ActivityPub, today, doesn’t support truly private messaging; the best a network can do is create a post to a specific user with an email-style to: field in the JSON, meaning a server operator could still see any “private” message that comes through. And it doesn’t, say, support Threads’ new Spoiler tag; what appears to be blurred-out text on Threads (until you tap it) shows bright and clear when federated to Mastodon.
Just like email, each client could add its own features (as Gmail added tags, then mapped them to IMAP’s folders). But short of getting them standardized into a future version of ActivityPub, they won’t spread across the network.
We’ve got a system to follow folks and share status across networks, one with wide and growing adoption. That’s a start. Even that’s enough to do quite a bit. Buttondown doesn’t support ActivityPub just yet, but we do support sharing your newsletters via Mastodon, and from there to the broader fediverse via Mastodown-powered ActivityPub. It’s a start.

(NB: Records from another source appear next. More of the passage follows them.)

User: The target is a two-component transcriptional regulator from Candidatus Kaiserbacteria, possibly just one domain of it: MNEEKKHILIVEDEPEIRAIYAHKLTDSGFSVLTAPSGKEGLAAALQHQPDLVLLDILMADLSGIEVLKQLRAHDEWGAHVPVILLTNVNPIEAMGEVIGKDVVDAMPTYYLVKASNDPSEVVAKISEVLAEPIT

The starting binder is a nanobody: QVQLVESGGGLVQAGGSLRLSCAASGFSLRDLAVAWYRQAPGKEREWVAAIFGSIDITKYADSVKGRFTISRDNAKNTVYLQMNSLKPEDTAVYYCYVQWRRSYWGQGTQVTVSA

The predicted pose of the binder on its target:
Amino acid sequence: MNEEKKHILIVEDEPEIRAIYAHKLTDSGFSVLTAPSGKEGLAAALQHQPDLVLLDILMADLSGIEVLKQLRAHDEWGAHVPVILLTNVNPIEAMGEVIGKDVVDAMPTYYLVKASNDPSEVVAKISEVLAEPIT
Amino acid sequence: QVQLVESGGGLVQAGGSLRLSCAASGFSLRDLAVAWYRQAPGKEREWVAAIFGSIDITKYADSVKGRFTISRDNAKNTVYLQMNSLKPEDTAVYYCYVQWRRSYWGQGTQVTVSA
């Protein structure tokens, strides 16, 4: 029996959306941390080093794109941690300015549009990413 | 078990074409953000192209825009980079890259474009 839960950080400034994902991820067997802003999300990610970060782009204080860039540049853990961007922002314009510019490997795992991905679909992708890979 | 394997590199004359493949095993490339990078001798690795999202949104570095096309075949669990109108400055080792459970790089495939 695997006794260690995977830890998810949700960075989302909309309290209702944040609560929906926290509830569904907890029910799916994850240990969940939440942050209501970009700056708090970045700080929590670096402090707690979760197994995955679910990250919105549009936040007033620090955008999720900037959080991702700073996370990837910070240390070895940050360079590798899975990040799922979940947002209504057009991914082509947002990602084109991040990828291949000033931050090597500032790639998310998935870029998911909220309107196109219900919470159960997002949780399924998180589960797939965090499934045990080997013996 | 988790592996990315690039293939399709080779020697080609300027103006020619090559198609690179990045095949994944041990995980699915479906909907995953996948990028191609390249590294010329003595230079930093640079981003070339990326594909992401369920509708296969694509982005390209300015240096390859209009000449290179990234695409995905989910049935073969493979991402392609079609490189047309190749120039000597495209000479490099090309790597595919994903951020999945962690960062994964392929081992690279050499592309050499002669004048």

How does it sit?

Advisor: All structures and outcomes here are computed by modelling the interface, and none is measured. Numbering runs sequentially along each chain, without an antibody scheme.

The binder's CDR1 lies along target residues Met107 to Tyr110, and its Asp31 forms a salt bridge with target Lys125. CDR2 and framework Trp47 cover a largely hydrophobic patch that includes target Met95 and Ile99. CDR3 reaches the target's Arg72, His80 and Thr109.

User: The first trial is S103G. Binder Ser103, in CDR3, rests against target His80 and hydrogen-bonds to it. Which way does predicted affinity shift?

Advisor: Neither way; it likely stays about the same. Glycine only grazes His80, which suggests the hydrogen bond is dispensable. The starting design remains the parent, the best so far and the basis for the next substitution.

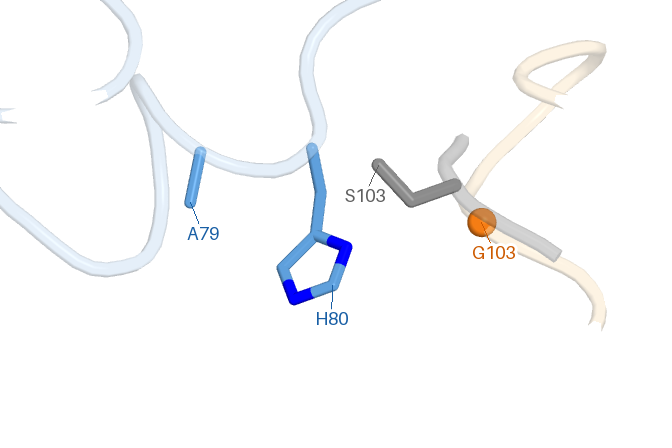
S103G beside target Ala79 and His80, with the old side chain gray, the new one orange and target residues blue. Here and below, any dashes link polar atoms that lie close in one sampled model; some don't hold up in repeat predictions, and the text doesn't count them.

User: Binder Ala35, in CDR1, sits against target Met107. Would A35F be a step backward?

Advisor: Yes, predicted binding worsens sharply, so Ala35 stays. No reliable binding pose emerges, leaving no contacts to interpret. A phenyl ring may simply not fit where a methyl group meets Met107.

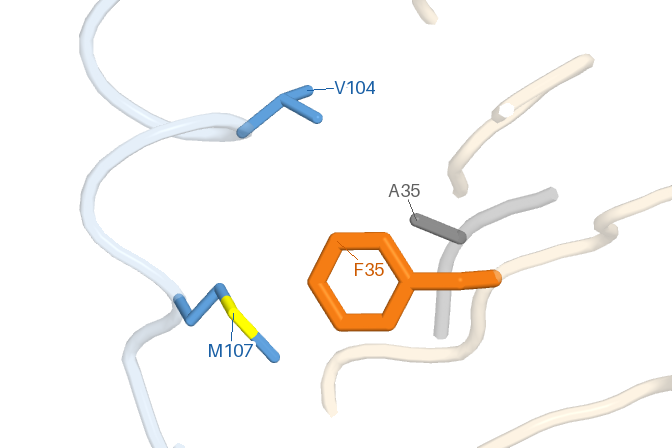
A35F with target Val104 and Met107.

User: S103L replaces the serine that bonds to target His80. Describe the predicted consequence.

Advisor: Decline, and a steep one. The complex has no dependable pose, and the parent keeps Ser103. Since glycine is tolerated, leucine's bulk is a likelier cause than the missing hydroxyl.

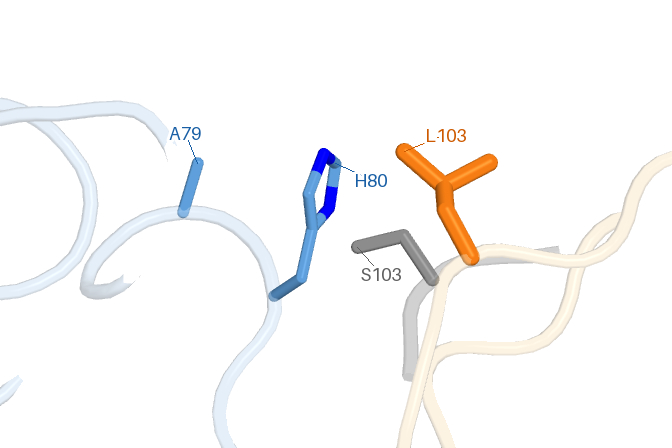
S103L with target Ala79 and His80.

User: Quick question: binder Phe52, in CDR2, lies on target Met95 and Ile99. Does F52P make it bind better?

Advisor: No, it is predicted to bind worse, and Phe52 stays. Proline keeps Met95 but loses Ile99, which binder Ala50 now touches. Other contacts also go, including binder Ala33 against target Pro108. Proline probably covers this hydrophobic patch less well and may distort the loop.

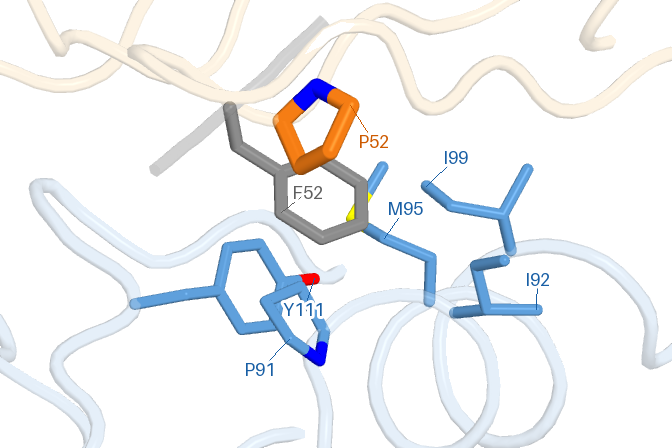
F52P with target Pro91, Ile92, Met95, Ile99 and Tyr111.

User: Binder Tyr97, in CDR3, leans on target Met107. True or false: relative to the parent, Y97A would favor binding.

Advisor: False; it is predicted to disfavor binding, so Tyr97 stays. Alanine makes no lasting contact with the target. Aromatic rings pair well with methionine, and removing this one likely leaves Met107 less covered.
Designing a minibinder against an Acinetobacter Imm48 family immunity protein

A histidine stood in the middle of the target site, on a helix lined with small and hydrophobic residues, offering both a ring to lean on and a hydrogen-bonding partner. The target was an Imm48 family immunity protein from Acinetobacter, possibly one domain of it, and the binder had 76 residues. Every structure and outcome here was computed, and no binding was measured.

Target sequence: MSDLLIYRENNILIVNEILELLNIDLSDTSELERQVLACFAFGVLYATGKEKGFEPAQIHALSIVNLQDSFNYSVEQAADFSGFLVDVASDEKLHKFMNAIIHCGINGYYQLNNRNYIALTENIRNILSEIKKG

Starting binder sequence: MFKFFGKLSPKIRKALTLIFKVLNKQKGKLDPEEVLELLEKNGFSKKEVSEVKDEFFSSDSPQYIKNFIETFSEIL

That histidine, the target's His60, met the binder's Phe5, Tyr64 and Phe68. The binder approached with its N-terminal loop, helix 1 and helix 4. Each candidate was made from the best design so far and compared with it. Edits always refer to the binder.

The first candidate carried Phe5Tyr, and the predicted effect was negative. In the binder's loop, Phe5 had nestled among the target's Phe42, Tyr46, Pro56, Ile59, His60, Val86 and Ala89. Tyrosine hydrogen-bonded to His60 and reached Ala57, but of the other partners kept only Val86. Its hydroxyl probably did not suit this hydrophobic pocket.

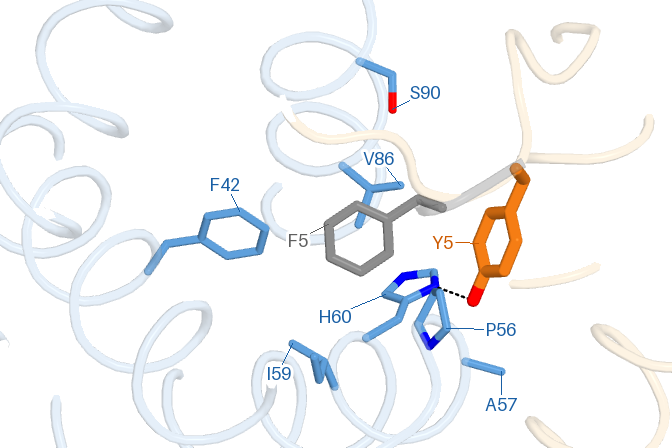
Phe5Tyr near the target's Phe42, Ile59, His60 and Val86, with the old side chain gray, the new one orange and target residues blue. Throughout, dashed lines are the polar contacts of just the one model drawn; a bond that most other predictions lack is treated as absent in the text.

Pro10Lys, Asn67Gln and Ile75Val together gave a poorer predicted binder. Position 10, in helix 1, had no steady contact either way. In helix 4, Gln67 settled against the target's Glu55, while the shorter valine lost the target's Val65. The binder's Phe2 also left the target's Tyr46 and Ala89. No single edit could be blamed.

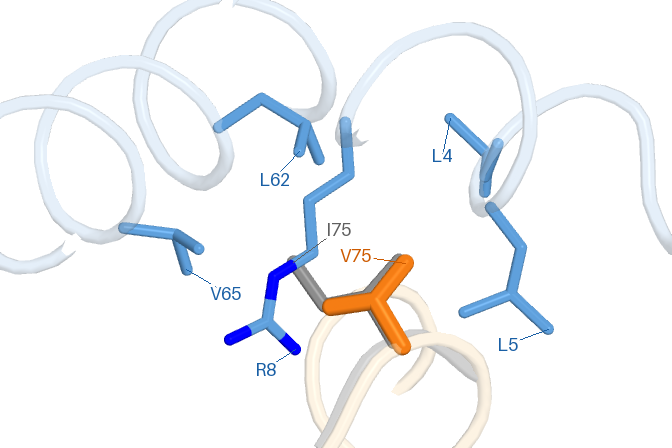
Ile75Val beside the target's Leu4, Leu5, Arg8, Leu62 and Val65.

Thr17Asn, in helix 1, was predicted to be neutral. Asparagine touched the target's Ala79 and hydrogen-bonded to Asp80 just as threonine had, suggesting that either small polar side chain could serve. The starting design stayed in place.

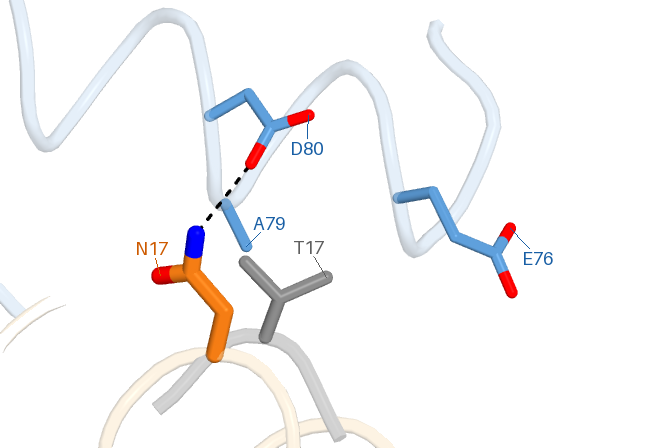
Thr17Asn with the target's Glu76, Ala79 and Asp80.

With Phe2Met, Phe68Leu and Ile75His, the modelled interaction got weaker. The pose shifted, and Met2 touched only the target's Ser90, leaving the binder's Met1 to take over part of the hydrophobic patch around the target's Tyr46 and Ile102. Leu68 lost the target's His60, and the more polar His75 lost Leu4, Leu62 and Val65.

What’s next for ActivityPub, though, will require working through the growing pains. That, and email-style wide adoption, where it becomes something so widely used that software giants wouldn’t think of neglecting the standard.
Buttondown on Mastodon, the ActivityPub-powered network
“RSS won the battle, but lost the war,” commented @factorialboy about how RSS beat Microsoft’s ICE protocol. RSS won the battle for the most popular protocol to syndicate content, but lost the war for the most popular way for people to subscribe to sites. Following news and blogs on social networks, in many ways, became a centralized take on what RSS allowed.
And a similar comment about ActivityPub rings true as well. “ActivityPub isn't the future,” wrote @mfer. “Useful things that are built, brought to market, and meet user needs that may happen to use ActivityPub under the hood are the future.”
If Threads maintains its popularity and Meta continues to support ActivityPub in it, if Mastodon continues to be the most popular self-hostable social network, if Ghost and WordPress and other blogs make ActivityPub the new cool way to subscribe to blog posts instead of email newsletters, then ActivityPub has a bright future indeed. Just as your favorite news app very likely uses RSS in the backend without your knowledge, and their social media posts for new articles are likely automated from an RSS feed, if ActivityPub wins, it’ll win as tech plumbing, invisible and behind-the-scenes to the vast majority of us.
At its best, it would mean it’d start feeling natural to follow and mention folks from one social network on another, that you’d tell people to follow you on name@network without wondering if they’re on the same network, that new social networking apps would support ActivityPub by default, that people would keep showing up and making use of the ActivityPub features developers build out. And that, for social network interoperability, would be a massive win.
After all, as Lemmer-Webber said, “revolutions are run by those who show up, I suppose.”